Parameter estimation was performed using a Bayesian approach, considering non-informative prior distributions, through Hamiltonian Monte Carlo (HMC) sampling. The results of the estimation of the nonlinear model parameters (Equation (4)) were obtained for each soil type and their respective microbial manipulations. To support the analyses, the Bayesian regression models—brms package—were implemented in the R software (version 4.5.1). Informative priors were specified to reflect the response scale: K∼Normal (100, 10), r∼Normal (1, 0.5), and b∼Normal (5, 1). Sampling was performed using four chains (iter = 4000, warmup = 1000, chains = 4). Convergence was evaluated through the Gelman–Rubin potential scale reduction factor , effective sample sizes, and visual inspection of trace plots. All values were ≤1.001, and no divergent transitions were detected.
Additionally, one-way analysis of variance (ANOVA) was performed considering microbiome manipulation as a fixed factor within the generalized linear model (GLM). Data distribution of all variables was also checked. Tukey’s post hoc test at the 5% level of significance was used to perform comparisons of the means. The one-way analysis was performed using SAS 9.4 software.
3. Results
3.1. Microbial Activity Characterization—14C Approach
Based on the parameters analyzed (Equation (4)), the maximum ^14^CO_2_-respiration capacity (K), growth rate (r), and transition time (b) were estimated for each soil type and their respective microbial manipulations (Table 2 and Table 3).
Regarding the maximum respiration (K), for both soil types, there was no difference between AS + 10^−1^ and AS + 10^−3^. In forest soil, AS + 10^−1^ and AS + 10^−3^ reached ^14^C-respiration capacity (K) of 49.01% and 47.49%, respectively (Figure 2a). For this soil, no significant differences were observed between the AS + 10^−6^, AS, and NS treatments, and all treatments presented maximum ^14^CO_2_ emissions (K) below 35%. For respiration growth rate (b), for forest soil, AS + 10^−6^ and AS treatments presented high standard errors, resulting in wide credibility intervals, which makes it difficult to interpret the differences between treatments regarding growth rate. For logistic curve transition time (b), for forest soil, no significant differences were observed between the AS + 10^−1^ and AS + 10^−3^ treatments, both presenting the longest transition times, with values of 4.37 and 5.42, respectively.

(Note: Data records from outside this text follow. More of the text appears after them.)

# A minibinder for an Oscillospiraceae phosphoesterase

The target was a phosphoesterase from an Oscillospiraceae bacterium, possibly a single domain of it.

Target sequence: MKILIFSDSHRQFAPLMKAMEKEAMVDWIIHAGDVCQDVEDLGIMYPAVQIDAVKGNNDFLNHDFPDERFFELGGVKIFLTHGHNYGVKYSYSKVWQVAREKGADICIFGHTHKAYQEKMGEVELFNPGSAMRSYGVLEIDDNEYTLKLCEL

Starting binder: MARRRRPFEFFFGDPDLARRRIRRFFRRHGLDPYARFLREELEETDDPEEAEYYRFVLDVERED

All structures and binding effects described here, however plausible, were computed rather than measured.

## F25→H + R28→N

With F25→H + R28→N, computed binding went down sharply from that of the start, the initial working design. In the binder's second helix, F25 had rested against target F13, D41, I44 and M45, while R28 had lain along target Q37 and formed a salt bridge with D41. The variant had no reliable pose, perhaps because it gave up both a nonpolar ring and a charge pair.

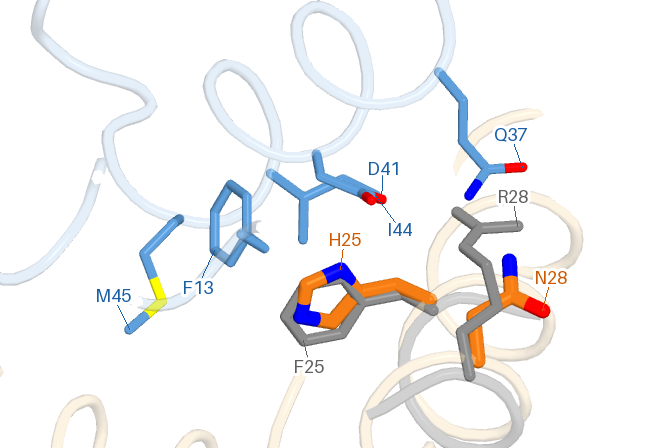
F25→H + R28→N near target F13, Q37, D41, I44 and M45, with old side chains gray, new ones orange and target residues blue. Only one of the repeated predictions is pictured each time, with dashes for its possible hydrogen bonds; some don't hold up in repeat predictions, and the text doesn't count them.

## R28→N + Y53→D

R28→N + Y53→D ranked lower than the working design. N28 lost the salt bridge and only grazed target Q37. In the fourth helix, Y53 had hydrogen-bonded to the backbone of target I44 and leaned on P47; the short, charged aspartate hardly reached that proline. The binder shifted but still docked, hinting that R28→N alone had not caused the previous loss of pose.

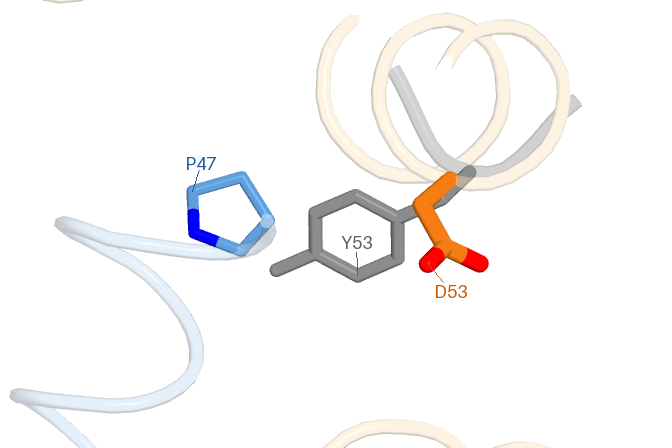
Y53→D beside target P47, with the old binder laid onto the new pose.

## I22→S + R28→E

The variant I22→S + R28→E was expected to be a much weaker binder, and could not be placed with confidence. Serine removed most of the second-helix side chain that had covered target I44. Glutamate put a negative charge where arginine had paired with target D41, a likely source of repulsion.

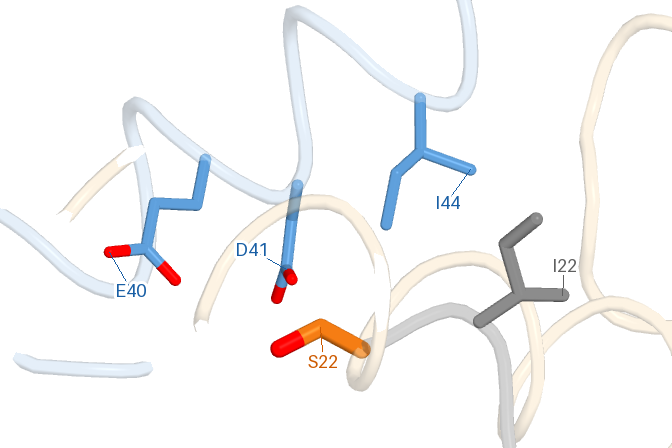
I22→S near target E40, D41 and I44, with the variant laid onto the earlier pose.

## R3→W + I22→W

On the other hand, NS treatment showed a transition time of 1.41. Again, in the forest soil, the AS + 10^−6^ and AS treatments presented high standard errors regarding transition time, resulting in wide credibility intervals, which makes it difficult to interpret the differences between treatments.
For cultivated soil, the AS + 10^−1^ and AS + 10^−3^ treatments presented maximum CO_2_ emissions (K) of 47.11% and 46.19%, respectively (Figure 2b). AS treatment showed the highest microbial growth rate (r) (2.56), while the AS + 10^−6^ treatment exhibited the lowest rate (r) (0.101). No significant differences were observed between the AS + 10^−1^ (0.41), AS + 10^−3^ (0.36), and NS (0.55) treatments regarding growth rate (r). Significant differences were observed in the transition time (b) between treatments. AS + 10^−6^ treatment presented the longest transition time (b) (5.65), while the lowest value was observed in the AS treatment (0.08).
The MCMC chains show stable behavior and clear signs of convergence for the parameters K, r, and b (Figure 3 and Figure 4). These results correspond to the parameters presented in Table 2 and Table 3.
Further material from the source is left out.